“外婆,你真是的,这个时候,还开玩笑。”???
“发现前,我也没有什么明显不适,少遭了不少罪。现在发现了,那我就积极治疗啰。”
由于外婆生病,国庆长假陆时和卢希安自然是都没去去玩,都在陪着外婆。
外婆已经拼尽全力治疗,已经切了胃,切了小肠,无数次的化疗,靶向,Pd-1(免疫治疗药物),甚至已经用上cAr-nk疗法,但也无法阻止癌细胞的扩散,外婆越来越严重了。
有天,外婆忽然对陆时说:“你们上次说要带我去旅游,好像醴陵也是你们的备选城市,其实我老家就是株洲醴陵那边的,我想趁自已还清醒还有一点点精神,回去看看,不想死在这充斥着福尔马林的医院。”
陆时想帮外婆完成心愿,咨询了医生是否可以出院,得到同意后,陆时去办出院手续了。
办完手续往回走的时候,陆时发现隔壁病房有个老人走了。
隔壁病房的门敞开着,一个看着与陆时差不多大的女子安慰着一位身型瘦高的秃顶男:“爷爷活着那么久都行动不便,他也累了,如今走了也未尝不是一种解脱。”

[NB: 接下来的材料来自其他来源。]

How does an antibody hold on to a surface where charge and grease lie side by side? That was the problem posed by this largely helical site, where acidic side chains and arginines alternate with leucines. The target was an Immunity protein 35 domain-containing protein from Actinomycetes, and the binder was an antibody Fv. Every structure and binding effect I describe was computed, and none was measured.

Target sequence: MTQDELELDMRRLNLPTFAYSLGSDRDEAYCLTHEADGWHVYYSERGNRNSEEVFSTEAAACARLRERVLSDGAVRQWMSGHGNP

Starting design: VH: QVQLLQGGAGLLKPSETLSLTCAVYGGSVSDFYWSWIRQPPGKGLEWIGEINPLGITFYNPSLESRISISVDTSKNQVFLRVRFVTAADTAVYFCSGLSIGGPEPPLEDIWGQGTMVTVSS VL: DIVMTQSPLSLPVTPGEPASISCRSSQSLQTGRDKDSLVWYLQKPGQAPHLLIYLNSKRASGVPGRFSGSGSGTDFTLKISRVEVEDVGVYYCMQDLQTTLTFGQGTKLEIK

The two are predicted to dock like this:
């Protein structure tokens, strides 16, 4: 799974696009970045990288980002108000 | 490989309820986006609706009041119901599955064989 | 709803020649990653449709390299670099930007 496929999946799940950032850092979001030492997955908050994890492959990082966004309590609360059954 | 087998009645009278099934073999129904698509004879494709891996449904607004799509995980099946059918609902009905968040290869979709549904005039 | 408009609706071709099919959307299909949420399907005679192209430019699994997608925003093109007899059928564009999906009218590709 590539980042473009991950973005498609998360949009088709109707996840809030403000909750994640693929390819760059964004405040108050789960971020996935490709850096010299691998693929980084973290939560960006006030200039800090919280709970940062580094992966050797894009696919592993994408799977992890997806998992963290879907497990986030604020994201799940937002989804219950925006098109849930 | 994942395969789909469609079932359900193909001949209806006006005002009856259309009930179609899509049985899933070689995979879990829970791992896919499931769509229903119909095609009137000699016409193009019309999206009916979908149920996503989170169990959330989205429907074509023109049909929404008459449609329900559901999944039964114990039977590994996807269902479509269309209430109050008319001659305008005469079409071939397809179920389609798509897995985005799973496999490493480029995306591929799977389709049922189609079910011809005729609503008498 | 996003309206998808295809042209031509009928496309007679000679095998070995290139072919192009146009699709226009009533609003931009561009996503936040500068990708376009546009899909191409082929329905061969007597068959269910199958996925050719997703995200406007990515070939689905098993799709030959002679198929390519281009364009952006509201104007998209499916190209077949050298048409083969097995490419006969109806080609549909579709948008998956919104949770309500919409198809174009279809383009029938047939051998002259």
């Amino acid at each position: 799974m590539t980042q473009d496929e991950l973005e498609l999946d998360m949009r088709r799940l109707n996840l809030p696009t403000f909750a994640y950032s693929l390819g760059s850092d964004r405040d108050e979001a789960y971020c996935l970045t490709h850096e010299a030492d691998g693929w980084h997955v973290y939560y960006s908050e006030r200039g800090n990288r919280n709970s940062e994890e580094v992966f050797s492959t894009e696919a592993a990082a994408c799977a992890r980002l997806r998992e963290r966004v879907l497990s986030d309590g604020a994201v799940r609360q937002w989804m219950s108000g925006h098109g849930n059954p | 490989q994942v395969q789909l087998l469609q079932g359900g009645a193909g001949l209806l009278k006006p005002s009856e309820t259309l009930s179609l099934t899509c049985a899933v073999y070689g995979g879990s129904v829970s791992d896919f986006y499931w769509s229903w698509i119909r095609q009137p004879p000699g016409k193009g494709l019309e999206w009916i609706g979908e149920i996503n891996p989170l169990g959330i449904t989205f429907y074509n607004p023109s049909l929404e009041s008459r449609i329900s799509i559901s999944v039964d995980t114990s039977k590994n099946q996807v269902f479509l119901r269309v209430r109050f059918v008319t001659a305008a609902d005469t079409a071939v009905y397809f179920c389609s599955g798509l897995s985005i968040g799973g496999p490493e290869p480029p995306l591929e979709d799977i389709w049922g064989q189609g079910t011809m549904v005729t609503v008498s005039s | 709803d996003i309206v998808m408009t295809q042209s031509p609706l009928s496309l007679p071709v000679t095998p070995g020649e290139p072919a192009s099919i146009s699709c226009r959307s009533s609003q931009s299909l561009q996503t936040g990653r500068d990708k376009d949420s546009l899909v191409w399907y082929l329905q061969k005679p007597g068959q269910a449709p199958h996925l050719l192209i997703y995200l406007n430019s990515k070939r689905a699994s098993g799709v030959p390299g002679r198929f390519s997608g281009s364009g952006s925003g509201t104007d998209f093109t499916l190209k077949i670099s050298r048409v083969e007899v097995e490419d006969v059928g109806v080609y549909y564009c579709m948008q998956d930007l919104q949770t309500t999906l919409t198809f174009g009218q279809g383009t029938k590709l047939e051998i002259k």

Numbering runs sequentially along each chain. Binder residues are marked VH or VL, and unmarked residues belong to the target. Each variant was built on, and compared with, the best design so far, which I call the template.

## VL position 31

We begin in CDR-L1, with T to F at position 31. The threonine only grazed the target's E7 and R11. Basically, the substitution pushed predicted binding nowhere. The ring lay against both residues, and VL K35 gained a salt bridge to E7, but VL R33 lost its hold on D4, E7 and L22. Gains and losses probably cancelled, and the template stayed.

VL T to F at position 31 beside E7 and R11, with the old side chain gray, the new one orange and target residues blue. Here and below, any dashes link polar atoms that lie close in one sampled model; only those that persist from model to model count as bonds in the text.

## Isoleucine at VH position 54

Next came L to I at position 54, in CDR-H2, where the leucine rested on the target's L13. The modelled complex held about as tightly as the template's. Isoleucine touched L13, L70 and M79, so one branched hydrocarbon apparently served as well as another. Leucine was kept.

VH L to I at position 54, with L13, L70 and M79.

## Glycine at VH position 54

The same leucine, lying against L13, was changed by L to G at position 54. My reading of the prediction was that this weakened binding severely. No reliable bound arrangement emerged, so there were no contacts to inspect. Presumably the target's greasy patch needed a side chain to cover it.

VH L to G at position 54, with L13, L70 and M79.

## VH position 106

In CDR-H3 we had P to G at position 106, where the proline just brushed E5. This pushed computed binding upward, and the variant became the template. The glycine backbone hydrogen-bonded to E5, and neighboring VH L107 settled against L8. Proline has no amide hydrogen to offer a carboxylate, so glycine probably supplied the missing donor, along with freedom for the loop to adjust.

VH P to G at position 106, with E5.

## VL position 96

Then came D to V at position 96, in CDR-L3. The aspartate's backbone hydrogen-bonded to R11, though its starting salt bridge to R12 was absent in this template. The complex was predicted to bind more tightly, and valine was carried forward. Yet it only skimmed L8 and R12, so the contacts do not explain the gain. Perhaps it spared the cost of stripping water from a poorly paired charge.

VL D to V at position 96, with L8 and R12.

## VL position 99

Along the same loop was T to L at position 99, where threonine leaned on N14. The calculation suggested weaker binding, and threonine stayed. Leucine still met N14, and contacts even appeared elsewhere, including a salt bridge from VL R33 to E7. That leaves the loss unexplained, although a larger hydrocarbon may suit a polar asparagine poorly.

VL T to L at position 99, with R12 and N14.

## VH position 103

秃顶男突发感慨,蹦出一句话:“人老了,年纪大了,命是子女给的。我尽力了,无愧于心,你爷爷在天之灵一定会保佑我们的。”
陆时没有上前去打扰,走回外婆病房,告诉外婆:“手续我已经办好了,我收拾一下东西,等会卢希安开车来接我们回小河直街。”
外婆点了点头,回了句,“好的。”
卢希安开完会安排好工作,就开车去接人了。
陆时和卢希安都请好了假,准备后天陪外婆去醴陵。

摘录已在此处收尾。